Task data START

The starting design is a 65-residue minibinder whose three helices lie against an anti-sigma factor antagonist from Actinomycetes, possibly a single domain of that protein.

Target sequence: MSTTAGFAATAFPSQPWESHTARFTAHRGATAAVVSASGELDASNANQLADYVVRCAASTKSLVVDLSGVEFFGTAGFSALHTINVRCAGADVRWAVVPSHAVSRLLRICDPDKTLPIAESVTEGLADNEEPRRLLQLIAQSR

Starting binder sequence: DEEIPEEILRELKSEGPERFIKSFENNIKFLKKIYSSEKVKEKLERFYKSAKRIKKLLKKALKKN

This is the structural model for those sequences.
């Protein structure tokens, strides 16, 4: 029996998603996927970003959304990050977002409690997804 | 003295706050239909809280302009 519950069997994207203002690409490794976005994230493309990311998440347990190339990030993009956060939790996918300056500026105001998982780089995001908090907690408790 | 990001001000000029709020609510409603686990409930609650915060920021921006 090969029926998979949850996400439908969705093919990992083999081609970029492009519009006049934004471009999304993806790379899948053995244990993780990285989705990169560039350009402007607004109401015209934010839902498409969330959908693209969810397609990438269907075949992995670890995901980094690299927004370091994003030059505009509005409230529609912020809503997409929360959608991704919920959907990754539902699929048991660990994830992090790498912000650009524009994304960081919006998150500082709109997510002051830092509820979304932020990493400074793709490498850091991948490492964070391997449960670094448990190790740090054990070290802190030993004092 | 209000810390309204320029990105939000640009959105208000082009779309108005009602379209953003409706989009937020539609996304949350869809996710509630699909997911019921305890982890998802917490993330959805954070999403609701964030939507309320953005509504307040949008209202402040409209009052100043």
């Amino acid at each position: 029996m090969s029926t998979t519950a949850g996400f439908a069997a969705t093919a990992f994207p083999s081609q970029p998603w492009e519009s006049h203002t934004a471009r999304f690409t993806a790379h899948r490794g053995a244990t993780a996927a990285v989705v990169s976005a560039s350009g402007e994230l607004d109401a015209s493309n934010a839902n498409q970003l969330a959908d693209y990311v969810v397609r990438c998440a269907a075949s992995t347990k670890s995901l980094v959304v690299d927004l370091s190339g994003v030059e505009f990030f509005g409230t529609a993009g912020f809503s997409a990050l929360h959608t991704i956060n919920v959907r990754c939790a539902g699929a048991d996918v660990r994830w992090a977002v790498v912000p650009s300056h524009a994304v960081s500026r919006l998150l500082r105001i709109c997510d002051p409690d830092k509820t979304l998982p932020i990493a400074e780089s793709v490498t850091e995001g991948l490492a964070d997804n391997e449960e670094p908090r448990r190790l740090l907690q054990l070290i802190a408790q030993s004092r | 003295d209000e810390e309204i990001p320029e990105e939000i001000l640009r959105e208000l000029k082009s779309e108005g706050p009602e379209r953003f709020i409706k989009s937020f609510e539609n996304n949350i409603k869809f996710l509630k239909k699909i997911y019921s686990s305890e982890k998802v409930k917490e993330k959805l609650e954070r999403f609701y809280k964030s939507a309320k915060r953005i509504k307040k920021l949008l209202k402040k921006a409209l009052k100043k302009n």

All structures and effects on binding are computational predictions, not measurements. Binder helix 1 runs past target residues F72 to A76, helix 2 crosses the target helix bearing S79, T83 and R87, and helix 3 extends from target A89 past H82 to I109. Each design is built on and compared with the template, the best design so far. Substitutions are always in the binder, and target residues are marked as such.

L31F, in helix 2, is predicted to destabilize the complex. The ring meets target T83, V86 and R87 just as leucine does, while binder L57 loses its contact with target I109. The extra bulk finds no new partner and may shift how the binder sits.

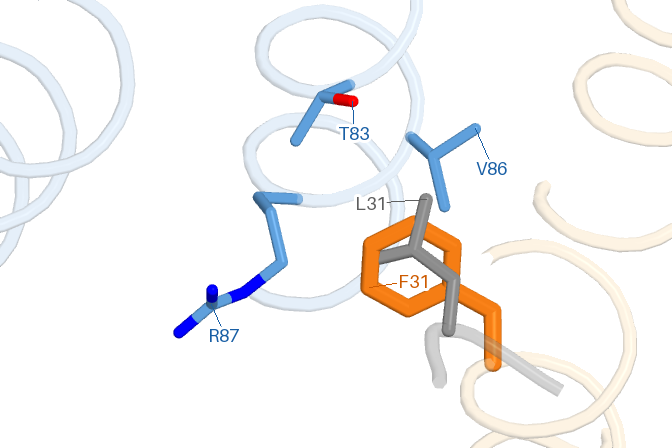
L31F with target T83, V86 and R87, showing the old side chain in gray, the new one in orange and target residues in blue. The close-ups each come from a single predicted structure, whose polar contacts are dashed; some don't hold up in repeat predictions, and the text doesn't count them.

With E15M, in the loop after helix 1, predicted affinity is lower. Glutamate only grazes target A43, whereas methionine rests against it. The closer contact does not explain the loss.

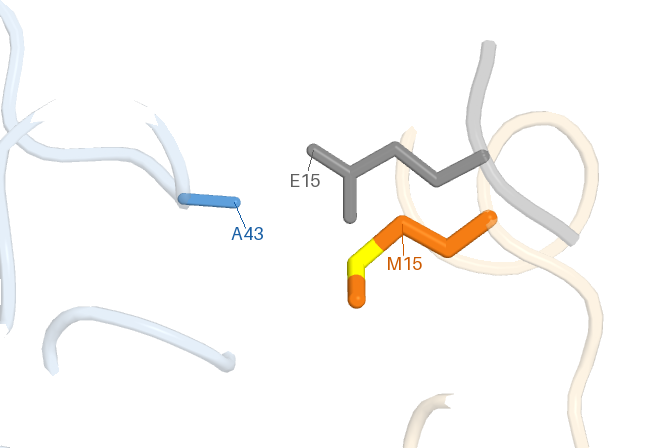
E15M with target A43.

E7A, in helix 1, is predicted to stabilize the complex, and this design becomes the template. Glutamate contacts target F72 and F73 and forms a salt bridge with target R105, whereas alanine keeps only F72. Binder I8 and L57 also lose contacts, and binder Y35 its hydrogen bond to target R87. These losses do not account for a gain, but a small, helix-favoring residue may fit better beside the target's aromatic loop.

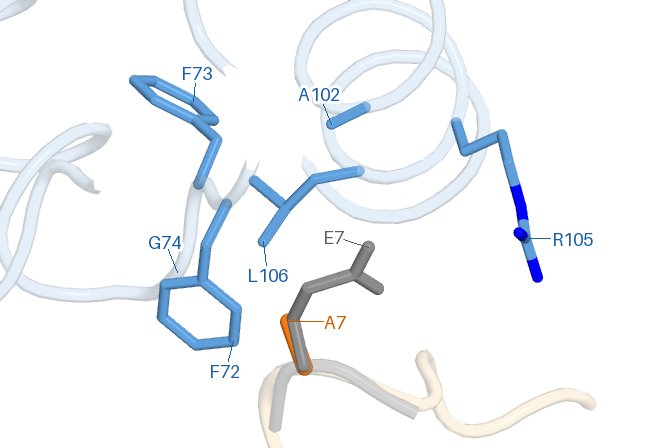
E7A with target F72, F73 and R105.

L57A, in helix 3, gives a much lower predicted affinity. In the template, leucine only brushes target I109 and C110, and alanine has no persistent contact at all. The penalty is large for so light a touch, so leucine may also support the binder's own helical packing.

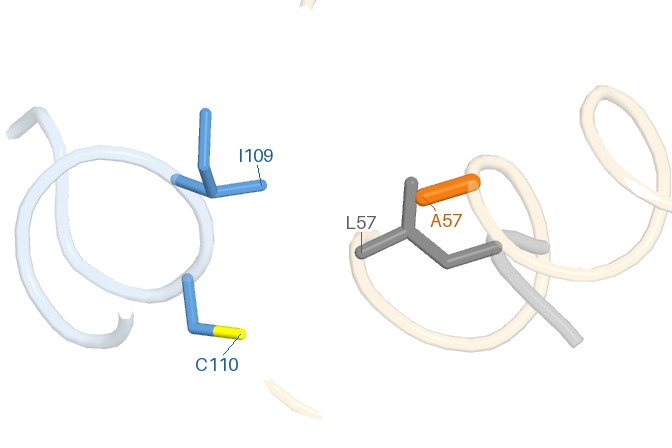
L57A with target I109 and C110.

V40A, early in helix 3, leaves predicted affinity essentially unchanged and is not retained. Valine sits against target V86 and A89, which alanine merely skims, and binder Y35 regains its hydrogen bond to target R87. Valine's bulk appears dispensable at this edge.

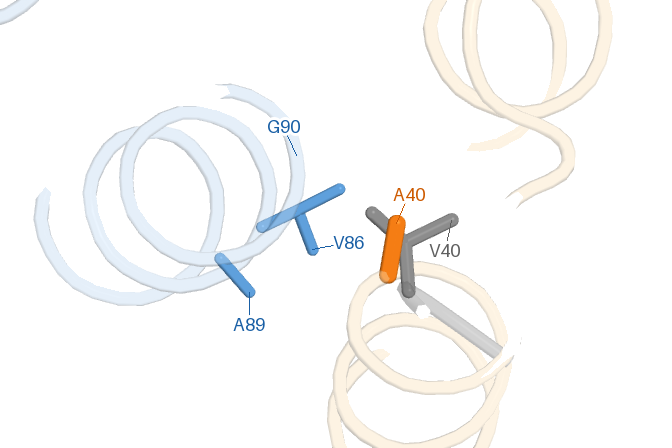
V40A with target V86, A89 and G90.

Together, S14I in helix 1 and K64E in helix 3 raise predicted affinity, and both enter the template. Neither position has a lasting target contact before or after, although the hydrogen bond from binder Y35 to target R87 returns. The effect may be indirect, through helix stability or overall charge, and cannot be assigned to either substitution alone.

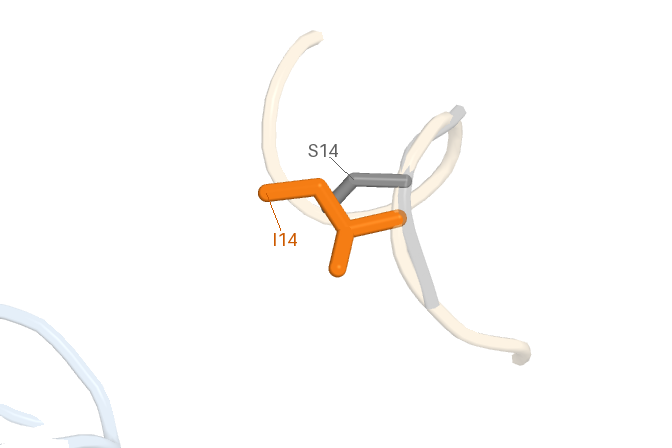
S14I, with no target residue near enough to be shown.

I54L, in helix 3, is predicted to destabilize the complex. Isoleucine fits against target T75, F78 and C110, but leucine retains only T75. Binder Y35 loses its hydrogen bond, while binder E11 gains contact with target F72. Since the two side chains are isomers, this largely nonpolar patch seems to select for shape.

Task data END

What this task involves = Go through the data above and copy each line that holds the word "design".

Task answer =
The starting design is a 65-residue minibinder whose three helices lie against an anti-sigma factor antagonist from Actinomycetes, possibly a single domain of that protein.
All structures and effects on binding are computational predictions, not measurements. Binder helix 1 runs past target residues F72 to A76, helix 2 crosses the target helix bearing S79, T83 and R87, and helix 3 extends from target A89 past H82 to I109. Each design is built on and compared with the template, the best design so far. Substitutions are always in the binder, and target residues are marked as such.
E7A, in helix 1, is predicted to stabilize the complex, and this design becomes the template. Glutamate contacts target F72 and F73 and forms a salt bridge with target R105, whereas alanine keeps only F72. Binder I8 and L57 also lose contacts, and binder Y35 its hydrogen bond to target R87. These losses do not account for a gain, but a small, helix-favoring residue may fit better beside the target's aromatic loop.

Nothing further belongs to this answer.